_Exercise aim:_ Transcribe the stretch of entries below from the line with "All structures and" through the line with "The edits are heavy Arg29", exactly and with both ends included; leave out all other lines.

_Dataset records:_
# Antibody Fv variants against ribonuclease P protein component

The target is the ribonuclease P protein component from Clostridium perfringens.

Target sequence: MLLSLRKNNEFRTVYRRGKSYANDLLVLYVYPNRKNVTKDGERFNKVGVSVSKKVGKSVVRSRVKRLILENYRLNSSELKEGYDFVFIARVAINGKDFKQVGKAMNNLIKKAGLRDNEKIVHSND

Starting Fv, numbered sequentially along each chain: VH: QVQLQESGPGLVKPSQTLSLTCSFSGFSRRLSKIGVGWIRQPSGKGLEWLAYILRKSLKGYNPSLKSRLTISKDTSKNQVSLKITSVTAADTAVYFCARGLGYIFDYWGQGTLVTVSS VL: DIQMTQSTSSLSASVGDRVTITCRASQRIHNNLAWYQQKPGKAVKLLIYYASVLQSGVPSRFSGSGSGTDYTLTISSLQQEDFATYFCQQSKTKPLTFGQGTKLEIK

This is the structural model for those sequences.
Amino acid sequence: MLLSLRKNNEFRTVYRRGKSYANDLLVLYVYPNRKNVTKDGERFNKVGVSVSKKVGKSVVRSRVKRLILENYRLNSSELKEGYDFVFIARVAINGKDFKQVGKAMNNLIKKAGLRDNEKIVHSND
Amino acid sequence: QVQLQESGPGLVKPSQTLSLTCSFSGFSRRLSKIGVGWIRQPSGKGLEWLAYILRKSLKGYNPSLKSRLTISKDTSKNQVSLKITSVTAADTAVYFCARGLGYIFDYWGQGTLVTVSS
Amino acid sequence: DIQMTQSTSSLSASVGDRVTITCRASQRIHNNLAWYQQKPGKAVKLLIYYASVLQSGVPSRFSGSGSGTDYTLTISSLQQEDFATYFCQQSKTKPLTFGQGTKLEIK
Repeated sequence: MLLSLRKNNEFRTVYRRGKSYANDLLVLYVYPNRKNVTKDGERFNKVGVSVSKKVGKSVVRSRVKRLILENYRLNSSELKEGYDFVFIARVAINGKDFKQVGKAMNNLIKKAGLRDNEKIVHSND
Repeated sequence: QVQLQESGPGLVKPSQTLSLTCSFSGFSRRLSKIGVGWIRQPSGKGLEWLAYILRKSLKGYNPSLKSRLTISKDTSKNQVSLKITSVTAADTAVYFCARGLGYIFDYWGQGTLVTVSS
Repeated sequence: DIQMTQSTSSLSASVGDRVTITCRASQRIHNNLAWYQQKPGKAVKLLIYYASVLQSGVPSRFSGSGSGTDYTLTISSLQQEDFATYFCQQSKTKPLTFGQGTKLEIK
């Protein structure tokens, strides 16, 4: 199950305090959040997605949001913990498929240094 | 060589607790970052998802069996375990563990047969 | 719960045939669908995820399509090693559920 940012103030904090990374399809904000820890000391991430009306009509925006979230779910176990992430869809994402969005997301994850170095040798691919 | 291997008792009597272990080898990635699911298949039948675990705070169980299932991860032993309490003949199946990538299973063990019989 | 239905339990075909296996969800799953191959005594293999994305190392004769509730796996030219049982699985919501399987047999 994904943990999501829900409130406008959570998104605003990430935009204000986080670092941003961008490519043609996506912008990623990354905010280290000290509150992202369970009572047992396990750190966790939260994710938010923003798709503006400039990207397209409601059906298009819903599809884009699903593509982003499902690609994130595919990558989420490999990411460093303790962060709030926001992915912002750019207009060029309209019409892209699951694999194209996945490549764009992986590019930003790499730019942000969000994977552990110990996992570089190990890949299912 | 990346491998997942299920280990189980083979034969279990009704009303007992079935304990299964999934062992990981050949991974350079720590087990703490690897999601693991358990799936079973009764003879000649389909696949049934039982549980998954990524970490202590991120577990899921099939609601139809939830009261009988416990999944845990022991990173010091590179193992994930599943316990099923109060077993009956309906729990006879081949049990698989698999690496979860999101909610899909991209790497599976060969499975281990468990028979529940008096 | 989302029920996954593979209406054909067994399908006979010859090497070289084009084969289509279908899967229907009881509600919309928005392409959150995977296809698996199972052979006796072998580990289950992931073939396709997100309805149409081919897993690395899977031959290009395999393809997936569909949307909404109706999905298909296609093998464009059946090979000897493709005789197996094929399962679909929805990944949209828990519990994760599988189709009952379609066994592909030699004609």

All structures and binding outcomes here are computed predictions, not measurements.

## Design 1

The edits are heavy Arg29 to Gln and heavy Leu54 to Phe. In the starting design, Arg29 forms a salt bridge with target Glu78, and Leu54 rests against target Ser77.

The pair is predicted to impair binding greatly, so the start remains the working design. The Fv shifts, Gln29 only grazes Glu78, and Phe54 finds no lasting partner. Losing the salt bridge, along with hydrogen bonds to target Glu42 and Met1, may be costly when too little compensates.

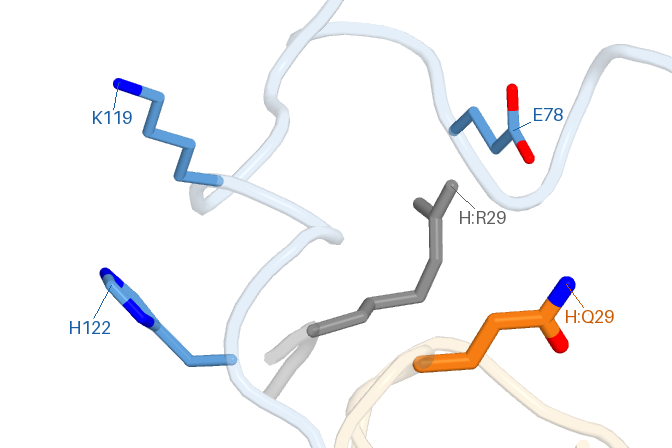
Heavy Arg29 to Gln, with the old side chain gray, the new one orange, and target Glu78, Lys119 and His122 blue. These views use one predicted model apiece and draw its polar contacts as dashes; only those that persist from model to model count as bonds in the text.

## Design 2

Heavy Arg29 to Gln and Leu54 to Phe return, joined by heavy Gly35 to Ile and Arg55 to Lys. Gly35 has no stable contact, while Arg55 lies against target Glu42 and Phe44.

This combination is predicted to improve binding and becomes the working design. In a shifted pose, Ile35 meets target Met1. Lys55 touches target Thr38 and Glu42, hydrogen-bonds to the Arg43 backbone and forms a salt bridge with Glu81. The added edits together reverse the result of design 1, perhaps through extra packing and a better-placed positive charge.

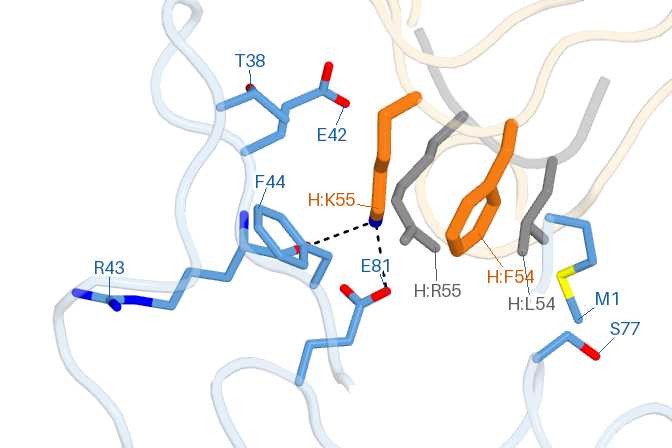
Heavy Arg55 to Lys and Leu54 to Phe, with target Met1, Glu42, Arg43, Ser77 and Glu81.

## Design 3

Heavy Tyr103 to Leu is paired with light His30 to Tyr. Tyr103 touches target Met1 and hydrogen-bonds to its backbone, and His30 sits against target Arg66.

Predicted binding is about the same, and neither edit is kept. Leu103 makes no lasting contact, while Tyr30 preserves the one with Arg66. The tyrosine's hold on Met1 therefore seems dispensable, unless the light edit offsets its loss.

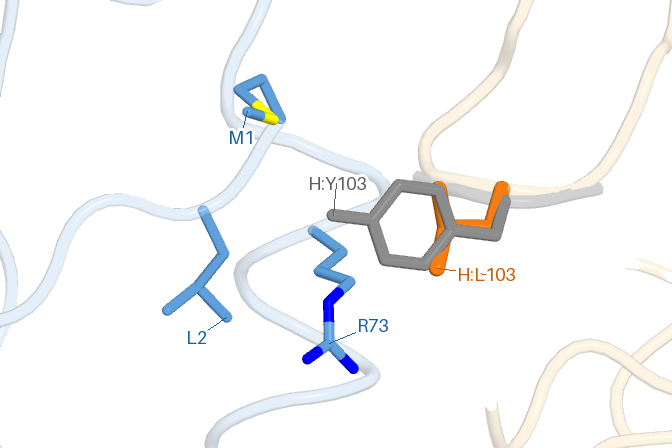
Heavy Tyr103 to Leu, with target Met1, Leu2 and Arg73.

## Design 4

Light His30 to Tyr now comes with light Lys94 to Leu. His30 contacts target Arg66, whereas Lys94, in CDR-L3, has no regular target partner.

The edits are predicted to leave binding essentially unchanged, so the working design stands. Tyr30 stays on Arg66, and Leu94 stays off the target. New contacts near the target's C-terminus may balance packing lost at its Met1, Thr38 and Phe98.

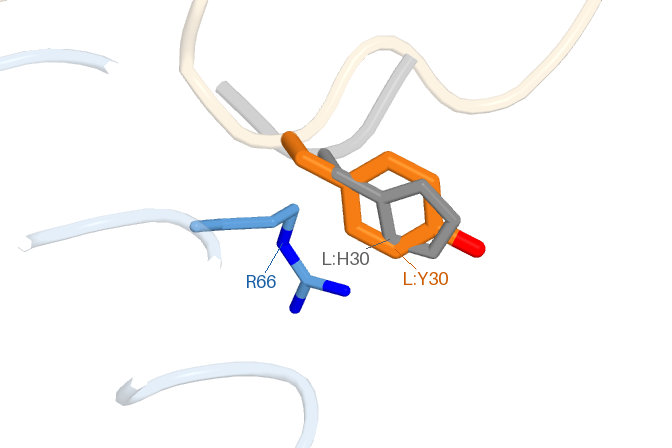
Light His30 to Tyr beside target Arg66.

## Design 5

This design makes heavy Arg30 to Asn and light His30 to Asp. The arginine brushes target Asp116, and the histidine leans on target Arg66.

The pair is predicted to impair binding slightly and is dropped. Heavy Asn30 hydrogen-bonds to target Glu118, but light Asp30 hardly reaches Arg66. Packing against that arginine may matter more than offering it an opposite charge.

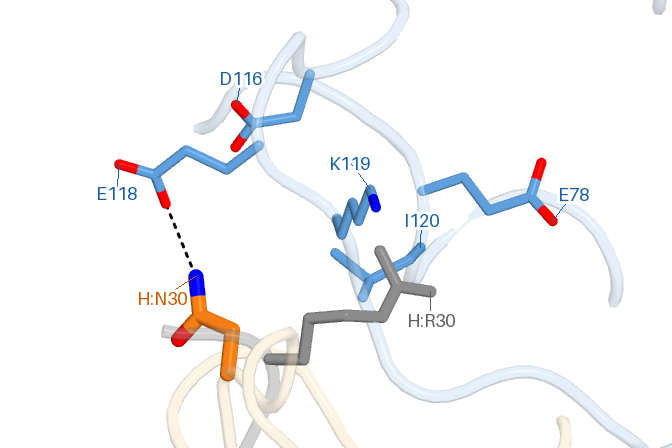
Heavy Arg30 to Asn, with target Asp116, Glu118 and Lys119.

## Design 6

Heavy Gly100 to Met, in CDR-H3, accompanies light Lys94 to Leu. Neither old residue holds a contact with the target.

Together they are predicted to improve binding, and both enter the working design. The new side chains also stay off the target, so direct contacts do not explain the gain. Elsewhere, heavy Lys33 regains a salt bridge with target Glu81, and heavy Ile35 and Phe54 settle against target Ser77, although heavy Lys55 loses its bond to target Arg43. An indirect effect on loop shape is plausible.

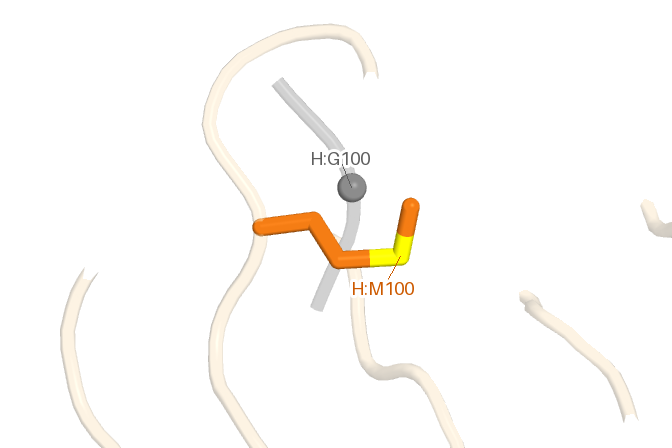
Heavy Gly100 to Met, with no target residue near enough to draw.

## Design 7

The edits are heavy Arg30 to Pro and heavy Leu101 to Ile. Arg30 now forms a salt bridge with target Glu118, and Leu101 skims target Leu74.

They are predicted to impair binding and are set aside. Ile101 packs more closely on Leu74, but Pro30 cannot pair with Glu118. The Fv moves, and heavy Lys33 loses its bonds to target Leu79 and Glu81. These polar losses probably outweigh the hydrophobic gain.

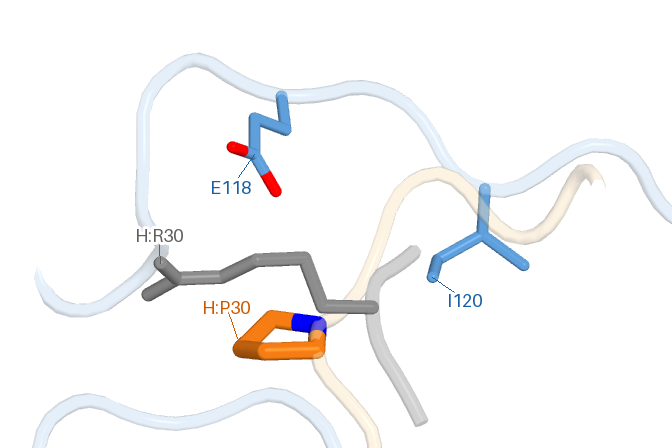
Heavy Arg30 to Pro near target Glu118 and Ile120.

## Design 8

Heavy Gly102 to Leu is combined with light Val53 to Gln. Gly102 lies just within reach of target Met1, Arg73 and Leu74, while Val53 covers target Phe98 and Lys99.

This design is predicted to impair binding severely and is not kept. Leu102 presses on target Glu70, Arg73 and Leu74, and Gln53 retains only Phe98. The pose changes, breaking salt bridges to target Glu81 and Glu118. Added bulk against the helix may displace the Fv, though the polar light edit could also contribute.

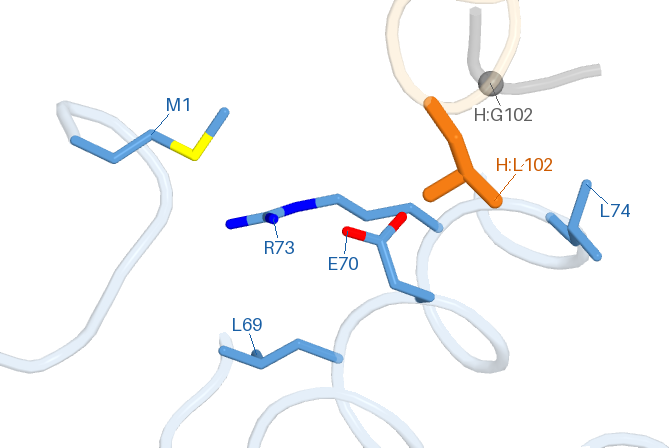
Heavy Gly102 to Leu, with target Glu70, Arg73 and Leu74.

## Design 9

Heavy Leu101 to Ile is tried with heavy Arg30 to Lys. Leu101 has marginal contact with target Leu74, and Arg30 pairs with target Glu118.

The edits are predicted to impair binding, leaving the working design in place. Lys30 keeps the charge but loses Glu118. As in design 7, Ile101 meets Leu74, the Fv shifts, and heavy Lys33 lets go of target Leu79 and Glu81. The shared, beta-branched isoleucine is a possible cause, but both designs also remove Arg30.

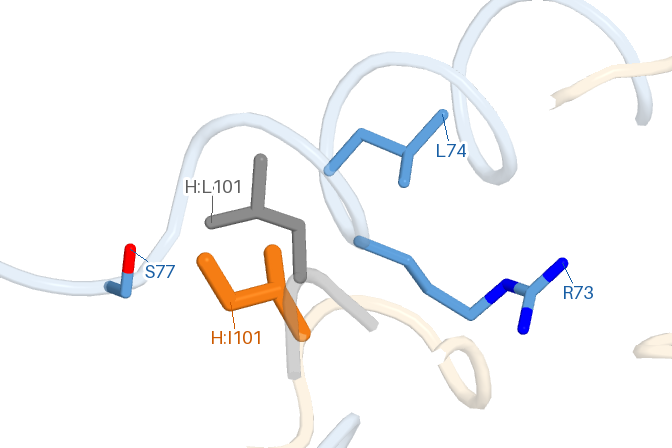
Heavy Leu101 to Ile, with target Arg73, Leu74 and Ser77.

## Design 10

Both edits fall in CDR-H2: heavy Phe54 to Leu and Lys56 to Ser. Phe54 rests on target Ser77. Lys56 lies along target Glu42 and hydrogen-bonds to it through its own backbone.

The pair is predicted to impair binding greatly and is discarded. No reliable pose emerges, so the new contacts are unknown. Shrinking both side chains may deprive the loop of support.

_The answer:_
All structures and binding outcomes here are computed predictions, not measurements.

## Design 1

The edits are heavy Arg29 to Gln and heavy Leu54 to Phe. In the starting design, Arg29 forms a salt bridge with target Glu78, and Leu54 rests against target Ser77.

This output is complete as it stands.